A New Objective Parameter in Hydroxychloroquine-Induced Retinal Toxicity Screening Test: Macular Retinal Ganglion Cell-Inner Plexiform Layer Thickness
Mehmet BULUT1, Muhammet Kazım EROL1, Devrim TOSLAK1, Melih AKIDAN1, Ebru KAYA BAŞAR2, Hasan Fatih ÇAY3
1Department of Ophthalmology, Antalya Training and Research Hospital, Antalya, Turkey
2Deparment of Animal Science Biometry and Genetics Unit, Akdeniz University, Faculty of Agriculture, Antalya, Turkey
3Department of Rheumatology, Antalya Education and Research Hospital, Physical Medicine Rehabilitation, Antalya, Turkey
Keywords: Hydroxychloroquine; macula; perimetry; retinal ganglion cell; spectral-domain optical coherence tomography
Objectives: This study aims to detect hydroxychloroquine (HCQ)-induced retinal toxicity at an earlier stage through the use of spectral-domain optical coherence tomography device, especially by measuring macular retinal ganglion cell-inner plexiform layer (RGC-IPL) thickness.

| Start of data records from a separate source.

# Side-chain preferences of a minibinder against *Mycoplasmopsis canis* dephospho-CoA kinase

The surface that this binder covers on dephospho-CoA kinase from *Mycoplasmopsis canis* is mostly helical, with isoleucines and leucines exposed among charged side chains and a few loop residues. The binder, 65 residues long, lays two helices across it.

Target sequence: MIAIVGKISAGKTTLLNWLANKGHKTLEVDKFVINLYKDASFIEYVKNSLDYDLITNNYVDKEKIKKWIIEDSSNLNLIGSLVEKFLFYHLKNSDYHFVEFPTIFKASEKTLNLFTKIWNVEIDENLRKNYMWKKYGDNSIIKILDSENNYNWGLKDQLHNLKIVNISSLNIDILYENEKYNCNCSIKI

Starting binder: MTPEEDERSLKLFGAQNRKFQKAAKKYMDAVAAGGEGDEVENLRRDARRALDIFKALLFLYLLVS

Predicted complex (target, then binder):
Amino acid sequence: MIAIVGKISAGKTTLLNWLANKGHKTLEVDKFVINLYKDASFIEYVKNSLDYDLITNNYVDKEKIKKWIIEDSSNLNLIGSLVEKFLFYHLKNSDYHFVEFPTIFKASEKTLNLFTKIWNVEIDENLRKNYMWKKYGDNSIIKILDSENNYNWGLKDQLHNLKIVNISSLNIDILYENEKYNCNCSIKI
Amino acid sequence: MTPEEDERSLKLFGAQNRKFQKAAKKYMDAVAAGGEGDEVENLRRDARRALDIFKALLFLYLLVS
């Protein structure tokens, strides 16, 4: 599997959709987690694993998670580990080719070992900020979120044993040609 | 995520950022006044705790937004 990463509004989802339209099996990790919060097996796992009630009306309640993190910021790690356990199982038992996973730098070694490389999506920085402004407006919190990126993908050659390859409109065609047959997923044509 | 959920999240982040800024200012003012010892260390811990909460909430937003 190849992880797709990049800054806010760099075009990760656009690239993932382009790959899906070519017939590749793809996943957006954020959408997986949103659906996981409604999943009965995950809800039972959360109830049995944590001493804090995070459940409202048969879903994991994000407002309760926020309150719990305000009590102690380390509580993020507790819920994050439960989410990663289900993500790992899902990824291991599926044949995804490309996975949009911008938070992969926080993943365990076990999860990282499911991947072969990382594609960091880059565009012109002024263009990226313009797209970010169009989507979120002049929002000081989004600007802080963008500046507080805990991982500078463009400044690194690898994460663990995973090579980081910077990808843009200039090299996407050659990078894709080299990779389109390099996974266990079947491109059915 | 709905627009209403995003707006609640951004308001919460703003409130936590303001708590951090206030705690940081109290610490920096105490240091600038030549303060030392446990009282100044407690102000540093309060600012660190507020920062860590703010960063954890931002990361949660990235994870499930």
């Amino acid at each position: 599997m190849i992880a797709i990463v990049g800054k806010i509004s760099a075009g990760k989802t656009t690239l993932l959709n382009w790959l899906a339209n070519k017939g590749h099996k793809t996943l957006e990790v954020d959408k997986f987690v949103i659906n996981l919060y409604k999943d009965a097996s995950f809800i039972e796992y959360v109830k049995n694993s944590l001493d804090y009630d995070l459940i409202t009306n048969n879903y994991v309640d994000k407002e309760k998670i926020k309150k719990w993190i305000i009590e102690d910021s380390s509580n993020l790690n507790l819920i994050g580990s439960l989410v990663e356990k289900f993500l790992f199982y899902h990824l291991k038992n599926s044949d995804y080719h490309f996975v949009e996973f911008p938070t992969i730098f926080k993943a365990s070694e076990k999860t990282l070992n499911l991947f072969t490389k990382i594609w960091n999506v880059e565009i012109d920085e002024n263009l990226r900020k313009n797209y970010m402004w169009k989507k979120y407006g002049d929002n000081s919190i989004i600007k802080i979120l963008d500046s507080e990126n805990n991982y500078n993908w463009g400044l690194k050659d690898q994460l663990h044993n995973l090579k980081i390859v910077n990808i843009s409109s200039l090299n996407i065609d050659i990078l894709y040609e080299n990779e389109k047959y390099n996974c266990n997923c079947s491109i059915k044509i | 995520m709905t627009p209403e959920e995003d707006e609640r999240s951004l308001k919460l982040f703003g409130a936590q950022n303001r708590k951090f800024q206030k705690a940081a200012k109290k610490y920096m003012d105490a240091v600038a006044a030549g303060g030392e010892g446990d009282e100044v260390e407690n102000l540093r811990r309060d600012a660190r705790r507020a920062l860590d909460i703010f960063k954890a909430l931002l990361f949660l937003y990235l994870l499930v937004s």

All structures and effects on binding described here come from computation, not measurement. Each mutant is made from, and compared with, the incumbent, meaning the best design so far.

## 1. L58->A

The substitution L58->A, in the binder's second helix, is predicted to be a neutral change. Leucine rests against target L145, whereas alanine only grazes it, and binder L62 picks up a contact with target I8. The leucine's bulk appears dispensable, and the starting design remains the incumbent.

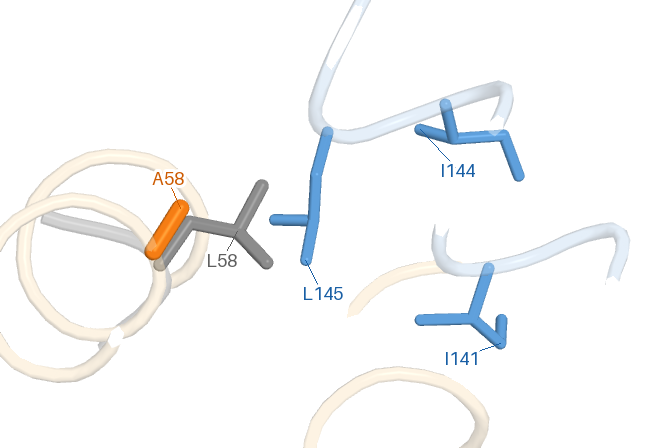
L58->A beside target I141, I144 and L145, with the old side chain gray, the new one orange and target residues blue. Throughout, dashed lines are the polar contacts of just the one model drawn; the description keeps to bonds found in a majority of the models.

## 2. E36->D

Patients and methods: In this study, 92 eyes of 46 Caucasian female patients (mean age 53.6±8.1 years; range 32 to 69 years) who were taking HCQ were assigned to group 1, while 80 eyes of 40 age-matched Caucasian female control subjects (mean age 56.1±10.7 years; range 34 to 71 years) were assigned to group 2. RGC-IPL thickness and retinal nerve fiber layer thickness were measured in all subjects by Cirrus high-definition optical coherence tomography model 5000 device using macular cube 512¥128 and optic disc cube 200¥200 protocols. We performed an evaluation to see if there was any difference between the measured values of the groups. The correlation between average RGC-IPL thickness measures and cumulative dose of HCQ and duration of use was analyzed.

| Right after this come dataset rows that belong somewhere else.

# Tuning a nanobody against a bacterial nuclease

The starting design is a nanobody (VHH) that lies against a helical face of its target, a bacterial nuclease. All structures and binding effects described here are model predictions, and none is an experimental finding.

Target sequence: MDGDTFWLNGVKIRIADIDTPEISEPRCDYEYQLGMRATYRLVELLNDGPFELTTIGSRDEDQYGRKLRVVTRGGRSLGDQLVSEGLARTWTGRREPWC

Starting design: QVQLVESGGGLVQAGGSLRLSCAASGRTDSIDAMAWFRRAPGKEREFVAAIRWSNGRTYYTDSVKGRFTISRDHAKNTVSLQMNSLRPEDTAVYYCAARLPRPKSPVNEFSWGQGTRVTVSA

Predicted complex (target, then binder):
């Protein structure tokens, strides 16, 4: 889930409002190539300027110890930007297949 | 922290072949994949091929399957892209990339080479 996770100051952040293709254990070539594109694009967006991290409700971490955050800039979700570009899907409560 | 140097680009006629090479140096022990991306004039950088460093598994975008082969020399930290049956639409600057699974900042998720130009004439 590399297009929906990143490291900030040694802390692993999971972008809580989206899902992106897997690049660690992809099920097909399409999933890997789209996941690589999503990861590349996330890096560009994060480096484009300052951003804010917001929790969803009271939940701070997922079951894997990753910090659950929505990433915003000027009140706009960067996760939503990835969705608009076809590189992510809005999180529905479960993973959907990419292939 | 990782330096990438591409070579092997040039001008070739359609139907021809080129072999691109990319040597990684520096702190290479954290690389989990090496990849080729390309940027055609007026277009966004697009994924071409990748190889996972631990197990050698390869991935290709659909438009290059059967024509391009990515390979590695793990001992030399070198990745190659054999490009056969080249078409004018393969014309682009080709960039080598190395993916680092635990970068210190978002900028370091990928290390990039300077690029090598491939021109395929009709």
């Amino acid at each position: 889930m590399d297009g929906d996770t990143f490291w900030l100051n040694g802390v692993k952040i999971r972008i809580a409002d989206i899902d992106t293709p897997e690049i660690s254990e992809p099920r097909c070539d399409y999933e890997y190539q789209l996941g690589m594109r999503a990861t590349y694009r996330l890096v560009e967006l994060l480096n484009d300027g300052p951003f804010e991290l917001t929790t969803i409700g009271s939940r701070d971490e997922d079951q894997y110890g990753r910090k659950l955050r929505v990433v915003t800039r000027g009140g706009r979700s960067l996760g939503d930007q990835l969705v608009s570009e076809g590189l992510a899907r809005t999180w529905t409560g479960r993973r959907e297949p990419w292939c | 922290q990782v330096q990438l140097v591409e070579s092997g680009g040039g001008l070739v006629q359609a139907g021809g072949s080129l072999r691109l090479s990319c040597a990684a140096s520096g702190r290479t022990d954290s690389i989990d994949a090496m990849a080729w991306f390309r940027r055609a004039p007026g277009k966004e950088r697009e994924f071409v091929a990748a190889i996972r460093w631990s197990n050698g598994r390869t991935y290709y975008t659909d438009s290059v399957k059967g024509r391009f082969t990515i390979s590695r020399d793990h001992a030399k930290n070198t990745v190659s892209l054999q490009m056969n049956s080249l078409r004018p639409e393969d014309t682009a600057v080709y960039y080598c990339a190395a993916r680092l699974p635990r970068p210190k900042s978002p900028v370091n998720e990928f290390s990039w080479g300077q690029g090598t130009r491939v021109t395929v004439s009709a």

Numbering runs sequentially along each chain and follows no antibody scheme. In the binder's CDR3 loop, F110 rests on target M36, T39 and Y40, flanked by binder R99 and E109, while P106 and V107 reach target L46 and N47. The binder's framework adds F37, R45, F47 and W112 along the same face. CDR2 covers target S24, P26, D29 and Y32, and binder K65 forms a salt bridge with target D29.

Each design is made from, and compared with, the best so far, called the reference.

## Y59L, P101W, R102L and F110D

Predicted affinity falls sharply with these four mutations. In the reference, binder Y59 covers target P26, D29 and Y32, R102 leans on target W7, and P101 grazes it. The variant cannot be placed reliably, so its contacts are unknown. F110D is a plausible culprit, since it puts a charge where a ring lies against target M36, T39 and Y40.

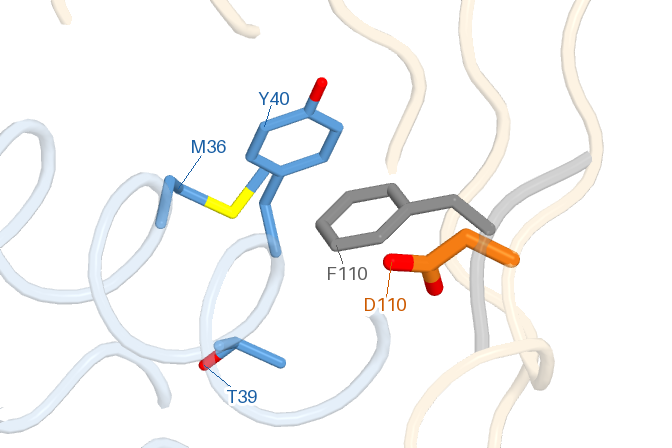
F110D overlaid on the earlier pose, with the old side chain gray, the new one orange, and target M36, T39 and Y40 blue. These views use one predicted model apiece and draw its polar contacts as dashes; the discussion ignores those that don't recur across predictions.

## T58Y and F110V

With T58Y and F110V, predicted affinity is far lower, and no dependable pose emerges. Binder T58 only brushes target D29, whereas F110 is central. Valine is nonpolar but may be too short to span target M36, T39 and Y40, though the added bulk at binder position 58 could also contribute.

Results: Retinal ganglion cell-inner plexiform layer of group 1 was found to be statistically thinner than that of group 2 both on average and in all segments (superior, superonasal, inferonasal, inferotemporal and superotemporal) except inferior segment when segmented (p<0.05). Additionally, a statistically significant negative correlation was found between the average RGC-IPL thickness and cumulative dose of HCQ (r= -0.371, p=0.001) as well as the duration of use (r= -0.308, p=0.006).
Conclusion: Patients taking HCQ were found to have decreased RGC-IPL thickness at an early stage due to retinal toxicity induced by the drug. We think that measuring the RGC-IPL thickness may become an important objective in HCQ screening tests.
The authors declared no conflicts of interest with respect to the authorship and/or publication of this article.
The authors received no financial support for the research and/or authorship of this article.